[SUPPLIED ENTRIES Boundary: Start]

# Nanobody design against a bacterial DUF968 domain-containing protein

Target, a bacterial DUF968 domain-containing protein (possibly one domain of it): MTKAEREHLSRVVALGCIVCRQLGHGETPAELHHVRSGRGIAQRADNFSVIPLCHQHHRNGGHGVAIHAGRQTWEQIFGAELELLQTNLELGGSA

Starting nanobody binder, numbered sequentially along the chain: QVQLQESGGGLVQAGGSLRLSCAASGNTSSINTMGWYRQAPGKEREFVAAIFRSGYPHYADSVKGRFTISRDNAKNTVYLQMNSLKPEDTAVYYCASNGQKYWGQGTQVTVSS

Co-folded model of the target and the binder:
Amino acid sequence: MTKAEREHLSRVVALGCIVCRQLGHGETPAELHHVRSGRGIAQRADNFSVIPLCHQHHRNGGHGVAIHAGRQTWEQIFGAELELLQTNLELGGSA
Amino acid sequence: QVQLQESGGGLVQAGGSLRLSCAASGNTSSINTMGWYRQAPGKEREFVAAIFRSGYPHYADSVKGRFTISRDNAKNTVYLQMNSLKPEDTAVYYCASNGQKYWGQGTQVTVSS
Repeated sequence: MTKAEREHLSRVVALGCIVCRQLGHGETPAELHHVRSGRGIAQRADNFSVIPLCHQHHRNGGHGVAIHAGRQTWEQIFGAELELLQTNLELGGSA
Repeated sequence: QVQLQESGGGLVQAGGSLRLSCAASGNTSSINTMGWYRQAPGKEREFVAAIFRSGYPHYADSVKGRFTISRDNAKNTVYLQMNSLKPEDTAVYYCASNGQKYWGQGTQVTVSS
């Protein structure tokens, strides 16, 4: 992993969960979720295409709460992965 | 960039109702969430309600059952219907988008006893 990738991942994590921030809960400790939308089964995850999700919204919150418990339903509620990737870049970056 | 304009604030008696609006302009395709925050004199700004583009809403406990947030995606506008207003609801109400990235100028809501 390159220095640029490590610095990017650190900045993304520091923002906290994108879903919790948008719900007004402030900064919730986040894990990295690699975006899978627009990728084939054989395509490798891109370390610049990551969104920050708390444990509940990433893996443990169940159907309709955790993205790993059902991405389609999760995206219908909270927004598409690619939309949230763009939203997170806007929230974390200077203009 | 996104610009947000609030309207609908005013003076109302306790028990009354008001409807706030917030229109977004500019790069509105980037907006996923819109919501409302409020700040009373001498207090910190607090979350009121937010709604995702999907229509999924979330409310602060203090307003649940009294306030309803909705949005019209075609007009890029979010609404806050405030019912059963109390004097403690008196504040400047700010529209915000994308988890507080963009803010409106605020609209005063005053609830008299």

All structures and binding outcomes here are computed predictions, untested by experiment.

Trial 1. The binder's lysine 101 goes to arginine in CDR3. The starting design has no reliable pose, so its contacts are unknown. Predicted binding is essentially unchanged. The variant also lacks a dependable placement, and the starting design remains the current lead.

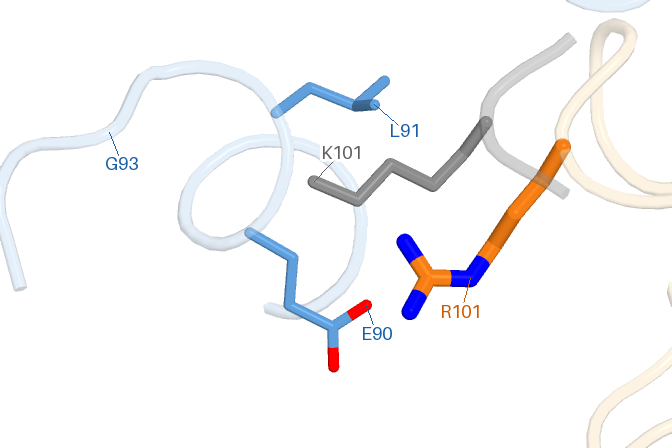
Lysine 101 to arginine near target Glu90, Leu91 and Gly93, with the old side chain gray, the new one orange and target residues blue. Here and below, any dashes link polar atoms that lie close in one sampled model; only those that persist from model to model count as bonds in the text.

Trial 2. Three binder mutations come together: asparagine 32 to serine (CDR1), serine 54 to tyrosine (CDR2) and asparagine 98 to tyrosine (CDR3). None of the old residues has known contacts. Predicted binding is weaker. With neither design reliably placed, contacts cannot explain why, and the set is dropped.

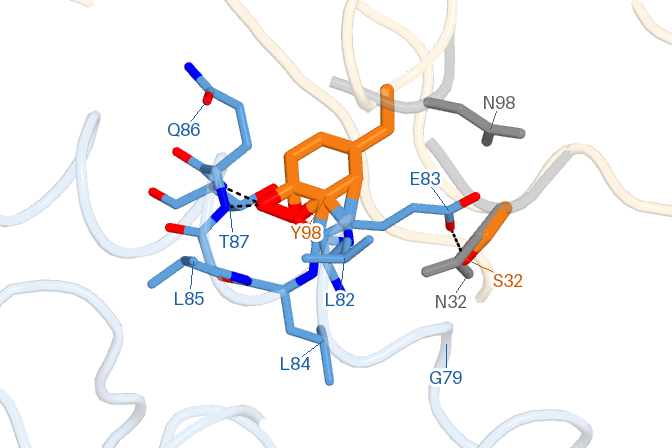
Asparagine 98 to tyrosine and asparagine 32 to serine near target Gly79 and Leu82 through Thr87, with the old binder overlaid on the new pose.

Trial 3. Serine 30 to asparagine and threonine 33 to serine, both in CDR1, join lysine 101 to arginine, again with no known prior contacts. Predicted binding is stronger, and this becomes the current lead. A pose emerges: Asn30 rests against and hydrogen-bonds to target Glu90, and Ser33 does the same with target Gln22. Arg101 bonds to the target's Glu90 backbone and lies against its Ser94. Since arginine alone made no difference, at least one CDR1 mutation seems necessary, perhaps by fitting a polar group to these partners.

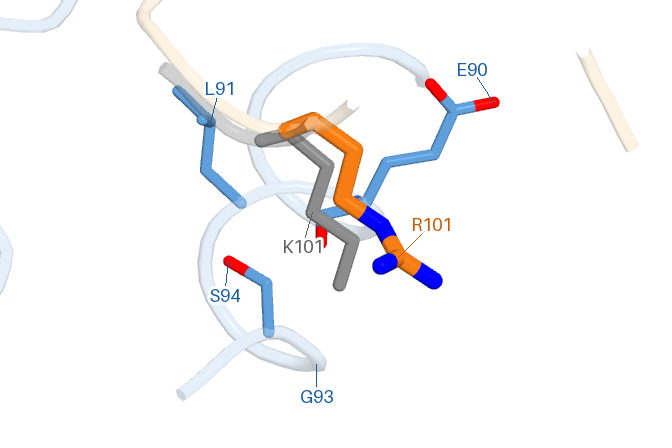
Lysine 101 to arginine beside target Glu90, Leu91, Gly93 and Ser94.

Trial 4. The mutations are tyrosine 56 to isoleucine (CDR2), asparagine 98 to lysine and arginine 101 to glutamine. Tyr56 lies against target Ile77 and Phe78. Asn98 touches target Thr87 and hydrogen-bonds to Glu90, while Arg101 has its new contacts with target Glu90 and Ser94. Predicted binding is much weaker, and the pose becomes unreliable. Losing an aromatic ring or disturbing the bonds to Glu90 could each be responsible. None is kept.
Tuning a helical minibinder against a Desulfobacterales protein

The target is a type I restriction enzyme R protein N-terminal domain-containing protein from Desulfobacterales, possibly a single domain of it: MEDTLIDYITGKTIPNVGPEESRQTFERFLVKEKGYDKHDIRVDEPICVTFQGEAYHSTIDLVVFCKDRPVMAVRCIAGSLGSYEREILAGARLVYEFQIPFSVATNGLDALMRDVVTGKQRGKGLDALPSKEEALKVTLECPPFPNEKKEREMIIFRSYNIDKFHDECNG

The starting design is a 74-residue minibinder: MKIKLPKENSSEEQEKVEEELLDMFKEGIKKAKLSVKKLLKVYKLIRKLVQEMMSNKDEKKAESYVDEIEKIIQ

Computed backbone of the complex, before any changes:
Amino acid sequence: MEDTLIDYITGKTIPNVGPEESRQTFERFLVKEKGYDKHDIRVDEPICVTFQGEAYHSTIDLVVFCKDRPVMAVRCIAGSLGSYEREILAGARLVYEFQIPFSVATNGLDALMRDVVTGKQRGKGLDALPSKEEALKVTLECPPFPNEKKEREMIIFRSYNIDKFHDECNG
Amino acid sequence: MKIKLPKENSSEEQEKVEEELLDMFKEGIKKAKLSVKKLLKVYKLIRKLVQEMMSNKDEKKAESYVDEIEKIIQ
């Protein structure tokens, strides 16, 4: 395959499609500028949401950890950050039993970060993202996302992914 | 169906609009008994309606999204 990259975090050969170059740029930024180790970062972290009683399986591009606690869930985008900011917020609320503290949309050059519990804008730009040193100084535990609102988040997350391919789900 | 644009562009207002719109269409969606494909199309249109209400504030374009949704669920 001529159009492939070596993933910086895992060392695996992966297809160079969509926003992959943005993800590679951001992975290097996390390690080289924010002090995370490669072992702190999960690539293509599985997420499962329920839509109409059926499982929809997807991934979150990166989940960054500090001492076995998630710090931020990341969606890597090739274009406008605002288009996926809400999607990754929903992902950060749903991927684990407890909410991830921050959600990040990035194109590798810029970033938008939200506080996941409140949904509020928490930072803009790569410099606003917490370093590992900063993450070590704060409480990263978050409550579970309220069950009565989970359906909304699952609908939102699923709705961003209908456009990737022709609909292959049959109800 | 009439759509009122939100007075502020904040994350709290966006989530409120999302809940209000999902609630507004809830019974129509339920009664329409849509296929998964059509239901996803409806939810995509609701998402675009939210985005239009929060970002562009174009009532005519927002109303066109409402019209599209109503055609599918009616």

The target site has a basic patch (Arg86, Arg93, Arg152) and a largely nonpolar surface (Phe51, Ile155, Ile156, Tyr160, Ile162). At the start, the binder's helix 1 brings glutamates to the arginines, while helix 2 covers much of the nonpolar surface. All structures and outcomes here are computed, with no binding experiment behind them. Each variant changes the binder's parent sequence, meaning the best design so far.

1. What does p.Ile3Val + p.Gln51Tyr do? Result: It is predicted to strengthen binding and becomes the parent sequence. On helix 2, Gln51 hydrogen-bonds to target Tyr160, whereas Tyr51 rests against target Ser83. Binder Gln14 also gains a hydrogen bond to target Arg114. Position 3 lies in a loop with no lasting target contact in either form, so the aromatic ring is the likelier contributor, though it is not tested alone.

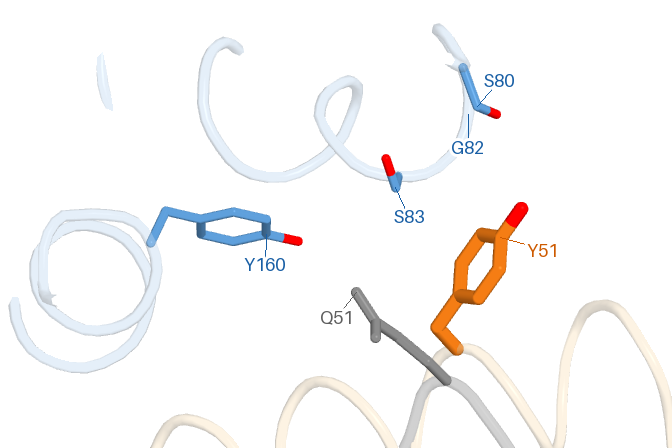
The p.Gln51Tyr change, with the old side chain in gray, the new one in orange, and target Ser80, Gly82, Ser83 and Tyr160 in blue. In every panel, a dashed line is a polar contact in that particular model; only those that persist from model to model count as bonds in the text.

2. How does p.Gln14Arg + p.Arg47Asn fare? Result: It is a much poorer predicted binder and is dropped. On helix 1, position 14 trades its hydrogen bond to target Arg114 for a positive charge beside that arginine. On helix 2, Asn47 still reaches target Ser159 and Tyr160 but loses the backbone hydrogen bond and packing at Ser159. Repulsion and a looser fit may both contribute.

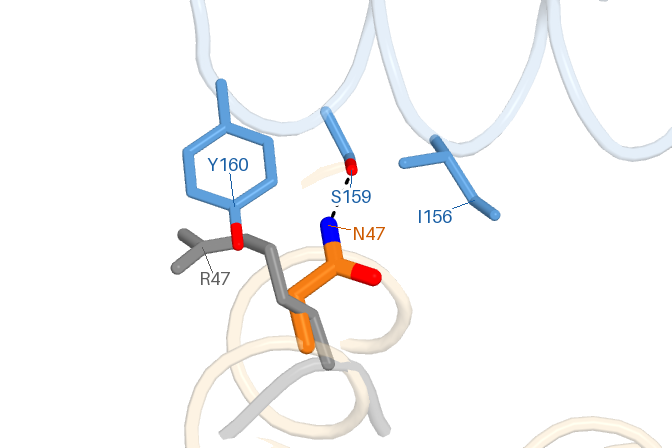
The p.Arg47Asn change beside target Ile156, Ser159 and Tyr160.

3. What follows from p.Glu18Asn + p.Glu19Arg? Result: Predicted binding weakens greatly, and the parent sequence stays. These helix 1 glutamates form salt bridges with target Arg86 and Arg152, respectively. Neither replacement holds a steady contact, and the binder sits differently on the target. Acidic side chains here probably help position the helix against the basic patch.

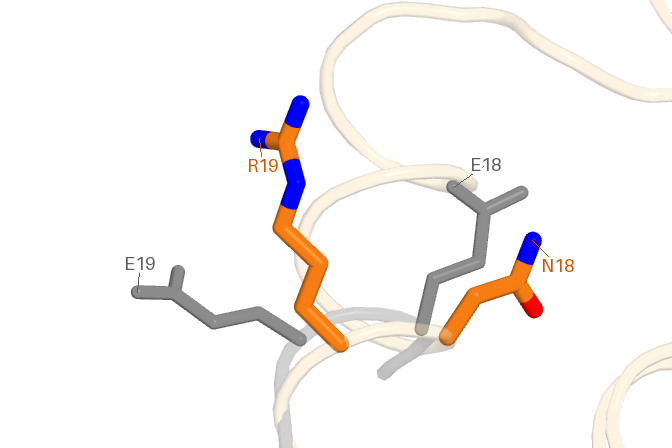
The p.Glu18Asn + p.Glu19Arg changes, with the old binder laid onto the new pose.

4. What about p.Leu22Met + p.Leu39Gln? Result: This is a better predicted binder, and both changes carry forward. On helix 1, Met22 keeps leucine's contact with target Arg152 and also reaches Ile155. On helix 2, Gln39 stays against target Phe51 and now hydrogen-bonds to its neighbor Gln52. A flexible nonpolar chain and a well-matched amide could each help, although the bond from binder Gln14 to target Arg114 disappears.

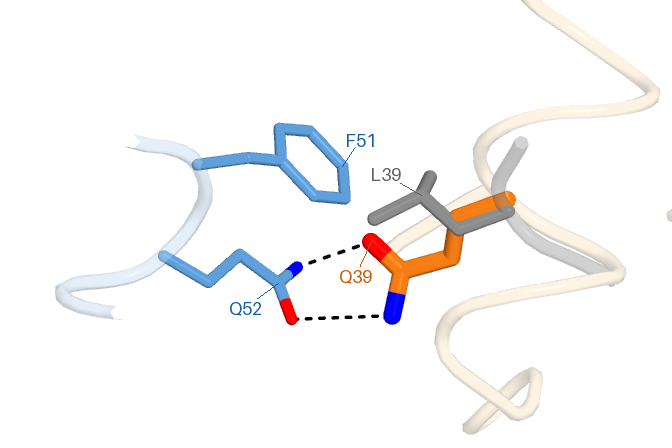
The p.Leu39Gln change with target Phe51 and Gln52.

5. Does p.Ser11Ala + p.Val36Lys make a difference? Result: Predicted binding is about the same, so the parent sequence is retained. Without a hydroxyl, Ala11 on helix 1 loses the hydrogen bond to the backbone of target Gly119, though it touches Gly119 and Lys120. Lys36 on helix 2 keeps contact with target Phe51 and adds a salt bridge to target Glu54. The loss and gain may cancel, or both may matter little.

[SUPPLIED ENTRIES Boundary: End]

§ **REQUIRED ACTION**: Show the lines in the entries above that include the string "minibinder".

§ **ANSWER SPACE**:
Tuning a helical minibinder against a Desulfobacterales protein
The starting design is a 74-residue minibinder: MKIKLPKENSSEEQEKVEEELLDMFKEGIKKAKLSVKKLLKVYKLIRKLVQEMMSNKDEKKAESYVDEIEKIIQ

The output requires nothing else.